The forecast trade surplus would be the fifth this year of more than $20 billion versus $19 billion a year earlier and $27 billion in October. A stronger currency could narrow the gap by making Chinese products more expensive overseas.
China’s Poltiburo announced Dec. 3 that the nation will officially switch to a tighter monetary stance next year, as the government seeks to damp inflation. Ba Shusong, a researcher for the cabinet, told the state-run People’s Daily that the nation should allow “appropriate” appreciation in the yuan under the new stance. The nation’s leaders warn excessive gains could cost too many jobs and threaten social stability.
The pace of the yuan’s gains is likely to accelerate as inflation rises and the trade surplus remains “high,” said Shen Jianguang, a Hong Kong-based economist at Mizuho Securities Asia Ltd. who formerly worked for the International Monetary Fund and the European Central Bank. Shen also expects interest rates to rise by year-end, possibly as early as tomorrow.
Consumer prices probably increased 4.7 percent last month, the most since August 2008, according to the median forecast of 29 economists surveyed by Bloomberg before government data due Dec. 11. McDonald’s Corp., the world’s largest restaurant chain, raised prices in China last month citing higher costs.
“The current uptrend in inflation has a lot in common with the previous inflation cycle in 2007-2008,” said Shen. “But with more domestic liquidity, a bigger asset bubble, and more upward pressure on resources and labor, we expect the upward pressure to be more severe this time.”
The People’s Bank of China raised lenders’ reserve requirements twice last month and announced in October the first interest-rate increase since 2007. The central bank will lift its one-year lending and deposit rates by a percentage point before the end of 2011, according to the median forecasts of economists surveyed Dec. 2 by Bloomberg.
The yield on China’s benchmark 10-year bonds reached 4.02 percent on Nov. 29, the highest level since September 2008. The rate on the 3.67 percent note due in October 2020 rose one basis point, or 0.01 percentage point, to 3.82 percent yesterday.
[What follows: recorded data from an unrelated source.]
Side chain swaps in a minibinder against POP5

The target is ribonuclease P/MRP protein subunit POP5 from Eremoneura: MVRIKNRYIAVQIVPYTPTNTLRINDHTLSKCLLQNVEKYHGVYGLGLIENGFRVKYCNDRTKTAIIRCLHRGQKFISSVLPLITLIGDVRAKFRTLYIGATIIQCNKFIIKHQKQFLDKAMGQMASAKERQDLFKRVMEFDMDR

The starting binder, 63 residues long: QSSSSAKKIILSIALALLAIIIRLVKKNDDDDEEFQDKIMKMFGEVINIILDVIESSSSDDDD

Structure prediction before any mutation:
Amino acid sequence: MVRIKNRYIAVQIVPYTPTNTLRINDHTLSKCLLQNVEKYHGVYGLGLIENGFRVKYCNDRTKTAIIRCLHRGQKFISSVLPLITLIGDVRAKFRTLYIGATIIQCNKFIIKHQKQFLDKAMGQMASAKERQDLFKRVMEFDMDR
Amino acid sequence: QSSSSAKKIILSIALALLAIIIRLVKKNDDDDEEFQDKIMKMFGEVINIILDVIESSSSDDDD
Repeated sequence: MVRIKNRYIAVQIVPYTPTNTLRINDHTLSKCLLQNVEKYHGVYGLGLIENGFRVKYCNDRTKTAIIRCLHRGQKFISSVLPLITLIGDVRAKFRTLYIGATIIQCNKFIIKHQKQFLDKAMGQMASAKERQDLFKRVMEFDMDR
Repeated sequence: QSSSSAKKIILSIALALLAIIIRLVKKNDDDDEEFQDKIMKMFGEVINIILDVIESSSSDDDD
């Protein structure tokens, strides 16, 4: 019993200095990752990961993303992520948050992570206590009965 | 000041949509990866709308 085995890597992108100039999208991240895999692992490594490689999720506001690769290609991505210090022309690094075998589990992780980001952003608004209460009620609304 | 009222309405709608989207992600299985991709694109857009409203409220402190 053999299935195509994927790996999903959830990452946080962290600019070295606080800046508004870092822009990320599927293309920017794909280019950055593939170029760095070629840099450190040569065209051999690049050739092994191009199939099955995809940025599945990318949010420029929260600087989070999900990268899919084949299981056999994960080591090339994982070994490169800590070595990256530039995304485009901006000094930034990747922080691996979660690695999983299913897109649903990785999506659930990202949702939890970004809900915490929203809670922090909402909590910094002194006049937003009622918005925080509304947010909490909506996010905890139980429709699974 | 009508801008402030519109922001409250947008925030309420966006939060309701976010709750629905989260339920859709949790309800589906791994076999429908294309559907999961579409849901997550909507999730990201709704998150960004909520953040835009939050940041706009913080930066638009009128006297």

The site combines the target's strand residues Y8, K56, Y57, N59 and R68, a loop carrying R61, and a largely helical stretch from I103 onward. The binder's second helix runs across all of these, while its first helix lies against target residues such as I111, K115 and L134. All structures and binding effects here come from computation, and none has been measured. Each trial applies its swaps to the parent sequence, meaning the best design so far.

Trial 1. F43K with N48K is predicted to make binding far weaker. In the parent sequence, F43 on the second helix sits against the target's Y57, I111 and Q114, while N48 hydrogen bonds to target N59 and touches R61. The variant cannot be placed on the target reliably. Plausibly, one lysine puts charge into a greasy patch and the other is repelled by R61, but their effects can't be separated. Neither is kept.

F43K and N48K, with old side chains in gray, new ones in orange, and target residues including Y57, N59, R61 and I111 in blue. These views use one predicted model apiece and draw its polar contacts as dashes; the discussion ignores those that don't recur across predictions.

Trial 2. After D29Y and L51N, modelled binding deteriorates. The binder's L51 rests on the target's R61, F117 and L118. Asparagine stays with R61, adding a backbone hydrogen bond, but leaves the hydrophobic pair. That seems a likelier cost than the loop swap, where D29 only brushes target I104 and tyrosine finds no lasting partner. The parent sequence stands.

One- year interest-rate swaps based on the floating seven-day repurchase rate climbed 11 basis points yesterday to 3.06 percent.
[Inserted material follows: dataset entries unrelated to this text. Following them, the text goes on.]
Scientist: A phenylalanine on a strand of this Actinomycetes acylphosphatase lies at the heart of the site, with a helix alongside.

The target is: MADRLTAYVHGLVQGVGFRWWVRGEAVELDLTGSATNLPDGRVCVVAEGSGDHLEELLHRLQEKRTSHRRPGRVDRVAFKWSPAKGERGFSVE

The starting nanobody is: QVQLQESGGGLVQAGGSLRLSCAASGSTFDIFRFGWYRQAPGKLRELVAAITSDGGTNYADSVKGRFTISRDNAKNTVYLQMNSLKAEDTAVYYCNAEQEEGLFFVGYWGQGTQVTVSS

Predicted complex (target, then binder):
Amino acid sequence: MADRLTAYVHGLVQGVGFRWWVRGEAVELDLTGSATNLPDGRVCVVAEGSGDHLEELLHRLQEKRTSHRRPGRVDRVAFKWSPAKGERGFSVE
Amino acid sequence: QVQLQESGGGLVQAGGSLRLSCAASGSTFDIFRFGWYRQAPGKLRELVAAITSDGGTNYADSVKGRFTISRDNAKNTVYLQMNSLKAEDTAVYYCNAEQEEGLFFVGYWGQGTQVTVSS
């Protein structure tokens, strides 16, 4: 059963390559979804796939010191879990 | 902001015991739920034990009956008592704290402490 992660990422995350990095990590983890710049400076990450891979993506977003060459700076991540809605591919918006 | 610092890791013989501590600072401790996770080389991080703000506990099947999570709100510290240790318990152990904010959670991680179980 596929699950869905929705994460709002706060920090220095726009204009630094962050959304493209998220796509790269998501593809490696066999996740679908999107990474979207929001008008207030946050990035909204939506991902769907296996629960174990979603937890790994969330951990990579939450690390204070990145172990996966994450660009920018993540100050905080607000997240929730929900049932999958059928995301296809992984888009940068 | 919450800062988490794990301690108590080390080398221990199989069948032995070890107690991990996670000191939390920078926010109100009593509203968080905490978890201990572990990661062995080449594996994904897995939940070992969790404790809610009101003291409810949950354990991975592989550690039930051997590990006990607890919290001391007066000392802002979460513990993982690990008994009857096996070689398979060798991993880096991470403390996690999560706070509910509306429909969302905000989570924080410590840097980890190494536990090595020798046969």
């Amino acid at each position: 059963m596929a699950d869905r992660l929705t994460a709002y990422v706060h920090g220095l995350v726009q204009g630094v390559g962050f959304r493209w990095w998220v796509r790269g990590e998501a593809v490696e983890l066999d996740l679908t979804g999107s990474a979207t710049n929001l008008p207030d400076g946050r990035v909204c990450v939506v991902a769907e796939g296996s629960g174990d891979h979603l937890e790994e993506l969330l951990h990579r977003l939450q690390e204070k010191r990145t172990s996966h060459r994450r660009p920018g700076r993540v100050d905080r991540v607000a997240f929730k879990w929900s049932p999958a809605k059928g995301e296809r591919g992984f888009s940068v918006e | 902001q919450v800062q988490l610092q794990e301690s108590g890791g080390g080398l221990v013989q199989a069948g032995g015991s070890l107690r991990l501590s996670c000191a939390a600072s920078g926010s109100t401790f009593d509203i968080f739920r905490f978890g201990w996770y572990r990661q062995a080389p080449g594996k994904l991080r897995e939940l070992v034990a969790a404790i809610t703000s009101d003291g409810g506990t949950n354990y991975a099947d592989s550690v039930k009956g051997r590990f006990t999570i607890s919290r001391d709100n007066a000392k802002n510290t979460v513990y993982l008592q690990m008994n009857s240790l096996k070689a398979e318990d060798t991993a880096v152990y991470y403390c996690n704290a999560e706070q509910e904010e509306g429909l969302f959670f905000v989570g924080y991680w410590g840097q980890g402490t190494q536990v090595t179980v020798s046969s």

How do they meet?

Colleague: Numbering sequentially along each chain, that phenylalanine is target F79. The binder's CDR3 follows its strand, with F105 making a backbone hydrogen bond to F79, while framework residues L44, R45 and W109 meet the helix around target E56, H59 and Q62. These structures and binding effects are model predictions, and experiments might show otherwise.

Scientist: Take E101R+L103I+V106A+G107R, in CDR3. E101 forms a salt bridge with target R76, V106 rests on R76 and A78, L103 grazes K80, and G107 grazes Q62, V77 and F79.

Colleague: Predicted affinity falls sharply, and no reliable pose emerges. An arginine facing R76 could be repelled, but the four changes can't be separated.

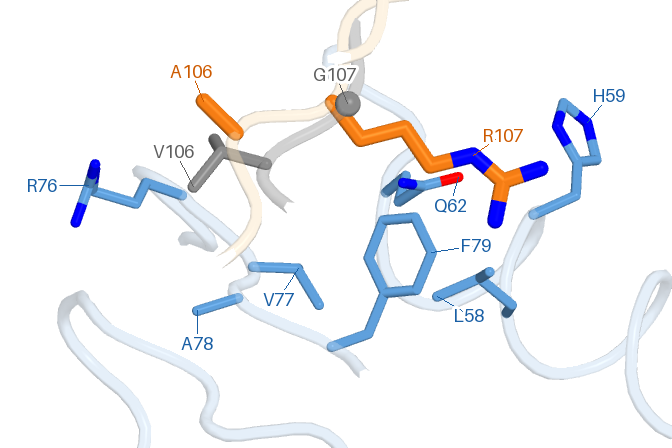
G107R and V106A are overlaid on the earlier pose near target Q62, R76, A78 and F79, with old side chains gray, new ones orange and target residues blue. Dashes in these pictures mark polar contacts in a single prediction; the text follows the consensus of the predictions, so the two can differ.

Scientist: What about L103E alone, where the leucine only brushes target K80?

The People’s Bank of China won’t sell three-year bills in today’s open-market operations amid cooling demand from banks, which are demanding higher yields. The central bank said it will sell 5 billion yuan ($751 million) of three-month bills and refrain from offering notes due in three years, halting bi- weekly auctions of the longer-dated securities, according to a statement on its website.
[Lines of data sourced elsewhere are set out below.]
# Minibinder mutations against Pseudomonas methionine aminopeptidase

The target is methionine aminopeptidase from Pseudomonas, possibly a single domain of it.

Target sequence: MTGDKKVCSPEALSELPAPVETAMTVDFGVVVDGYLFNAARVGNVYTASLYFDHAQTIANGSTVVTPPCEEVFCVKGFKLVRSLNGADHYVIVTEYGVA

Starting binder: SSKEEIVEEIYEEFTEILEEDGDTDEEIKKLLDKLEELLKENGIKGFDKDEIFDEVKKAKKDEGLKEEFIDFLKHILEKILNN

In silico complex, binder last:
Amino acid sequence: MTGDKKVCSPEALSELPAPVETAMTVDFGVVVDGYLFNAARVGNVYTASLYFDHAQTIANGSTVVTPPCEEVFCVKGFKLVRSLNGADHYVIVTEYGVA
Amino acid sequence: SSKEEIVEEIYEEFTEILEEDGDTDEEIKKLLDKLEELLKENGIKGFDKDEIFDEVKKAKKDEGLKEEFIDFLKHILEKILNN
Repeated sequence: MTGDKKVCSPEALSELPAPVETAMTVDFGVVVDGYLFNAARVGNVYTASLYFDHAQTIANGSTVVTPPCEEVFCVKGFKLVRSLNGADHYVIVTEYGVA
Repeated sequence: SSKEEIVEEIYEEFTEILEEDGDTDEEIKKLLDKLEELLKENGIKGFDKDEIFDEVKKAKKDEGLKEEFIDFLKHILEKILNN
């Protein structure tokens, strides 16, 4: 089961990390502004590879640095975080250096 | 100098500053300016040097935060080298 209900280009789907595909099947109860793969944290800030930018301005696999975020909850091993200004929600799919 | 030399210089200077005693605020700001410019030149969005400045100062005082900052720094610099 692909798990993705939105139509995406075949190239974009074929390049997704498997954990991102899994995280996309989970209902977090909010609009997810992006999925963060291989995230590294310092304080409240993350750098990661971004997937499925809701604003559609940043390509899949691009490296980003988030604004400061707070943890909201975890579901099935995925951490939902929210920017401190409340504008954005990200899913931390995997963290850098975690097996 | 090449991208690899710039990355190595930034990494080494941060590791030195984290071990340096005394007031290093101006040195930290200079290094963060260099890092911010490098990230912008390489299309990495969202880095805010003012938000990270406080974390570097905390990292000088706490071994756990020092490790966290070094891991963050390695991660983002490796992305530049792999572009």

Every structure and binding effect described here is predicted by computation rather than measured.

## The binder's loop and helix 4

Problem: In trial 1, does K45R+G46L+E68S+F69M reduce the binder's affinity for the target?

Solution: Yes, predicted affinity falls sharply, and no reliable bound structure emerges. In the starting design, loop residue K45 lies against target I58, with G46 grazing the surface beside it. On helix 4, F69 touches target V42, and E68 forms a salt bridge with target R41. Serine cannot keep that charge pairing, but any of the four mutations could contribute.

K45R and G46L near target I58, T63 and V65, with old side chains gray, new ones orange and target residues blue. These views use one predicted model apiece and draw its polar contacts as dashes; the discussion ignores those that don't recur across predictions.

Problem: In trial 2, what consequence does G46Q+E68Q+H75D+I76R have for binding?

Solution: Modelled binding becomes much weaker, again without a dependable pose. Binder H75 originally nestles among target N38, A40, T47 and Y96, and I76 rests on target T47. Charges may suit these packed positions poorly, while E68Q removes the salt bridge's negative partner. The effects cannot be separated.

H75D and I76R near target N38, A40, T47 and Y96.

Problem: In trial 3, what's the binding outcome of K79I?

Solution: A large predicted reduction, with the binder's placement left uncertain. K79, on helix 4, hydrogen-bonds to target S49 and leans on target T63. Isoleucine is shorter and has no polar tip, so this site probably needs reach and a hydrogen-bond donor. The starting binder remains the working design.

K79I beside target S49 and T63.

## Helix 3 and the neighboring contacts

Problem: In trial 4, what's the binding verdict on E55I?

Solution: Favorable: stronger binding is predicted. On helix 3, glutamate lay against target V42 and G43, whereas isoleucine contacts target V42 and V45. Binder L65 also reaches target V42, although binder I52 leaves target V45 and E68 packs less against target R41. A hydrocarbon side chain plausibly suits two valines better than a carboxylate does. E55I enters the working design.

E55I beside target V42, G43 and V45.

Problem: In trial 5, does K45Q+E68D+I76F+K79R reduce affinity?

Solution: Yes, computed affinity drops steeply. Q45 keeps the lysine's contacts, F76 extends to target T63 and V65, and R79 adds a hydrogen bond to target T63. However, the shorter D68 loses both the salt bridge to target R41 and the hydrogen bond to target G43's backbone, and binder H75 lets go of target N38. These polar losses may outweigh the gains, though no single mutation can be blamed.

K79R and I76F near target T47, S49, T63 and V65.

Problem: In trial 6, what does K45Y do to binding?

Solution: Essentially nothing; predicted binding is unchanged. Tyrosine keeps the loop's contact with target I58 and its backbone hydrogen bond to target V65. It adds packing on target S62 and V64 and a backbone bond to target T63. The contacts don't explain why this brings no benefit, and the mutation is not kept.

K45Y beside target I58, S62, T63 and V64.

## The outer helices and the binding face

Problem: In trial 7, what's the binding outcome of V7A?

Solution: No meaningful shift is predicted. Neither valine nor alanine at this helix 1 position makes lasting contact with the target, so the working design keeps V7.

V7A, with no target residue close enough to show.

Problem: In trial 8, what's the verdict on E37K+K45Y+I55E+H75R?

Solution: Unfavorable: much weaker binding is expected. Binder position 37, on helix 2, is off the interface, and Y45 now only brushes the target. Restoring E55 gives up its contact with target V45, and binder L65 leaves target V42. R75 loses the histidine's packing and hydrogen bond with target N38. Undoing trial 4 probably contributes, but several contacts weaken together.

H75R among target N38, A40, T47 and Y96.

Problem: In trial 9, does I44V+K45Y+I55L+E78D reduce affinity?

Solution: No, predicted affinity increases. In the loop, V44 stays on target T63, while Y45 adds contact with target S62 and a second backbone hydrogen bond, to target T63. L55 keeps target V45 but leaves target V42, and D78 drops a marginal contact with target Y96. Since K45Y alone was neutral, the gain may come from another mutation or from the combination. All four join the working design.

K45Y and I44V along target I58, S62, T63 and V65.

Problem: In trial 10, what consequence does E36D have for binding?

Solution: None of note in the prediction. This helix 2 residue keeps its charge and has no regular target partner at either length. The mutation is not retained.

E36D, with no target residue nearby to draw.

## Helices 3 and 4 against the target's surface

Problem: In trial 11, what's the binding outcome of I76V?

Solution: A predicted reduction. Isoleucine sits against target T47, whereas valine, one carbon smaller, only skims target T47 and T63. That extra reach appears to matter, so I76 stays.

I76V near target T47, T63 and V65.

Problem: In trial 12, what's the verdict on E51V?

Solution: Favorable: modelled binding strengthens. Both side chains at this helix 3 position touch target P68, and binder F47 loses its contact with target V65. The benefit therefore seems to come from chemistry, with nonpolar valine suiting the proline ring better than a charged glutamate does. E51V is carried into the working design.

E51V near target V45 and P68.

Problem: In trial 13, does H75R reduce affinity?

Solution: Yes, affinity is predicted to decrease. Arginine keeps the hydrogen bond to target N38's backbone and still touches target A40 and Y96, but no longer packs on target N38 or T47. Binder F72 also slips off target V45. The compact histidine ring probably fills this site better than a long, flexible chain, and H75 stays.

Five-year contracts to protect against non-payment of China’s debt rose 4 basis points yesterday to 71, according to CMA prices in London. Credit-default swaps pay the buyer face value in exchange for the underlying securities or the cash equivalent should a government fail to adhere to debt agreements.
Chinese President Hu Jintao will face criticism from a new U.S. Congress when he visits Washington in January. Vice Premier Wang Qishan will also visit the U.S. this month for meetings on trade. In a Dec. 6 letter to Wang, a group of 30 senators said that the “House of Representatives recently passed legislation intended to address persistent currency undervaluation by U.S. trading partners, and the U.S. Senate may follow suit.”
China had a $151 billion trade surplus with the U.S. in the first 10 months of this year, while posting deficits with Japan and Association of South East Asian Nations this year, according to Chinese data.
“China’s unwillingness to allow for significant currency appreciation even as its trade surplus continues to balloon will ratchet up tensions” before Hu’s visit, said Eswar Prasad, a senior fellow at the Brookings Institution and a professor at Cornell University. Tensions may “boil over into legislative action,” he said.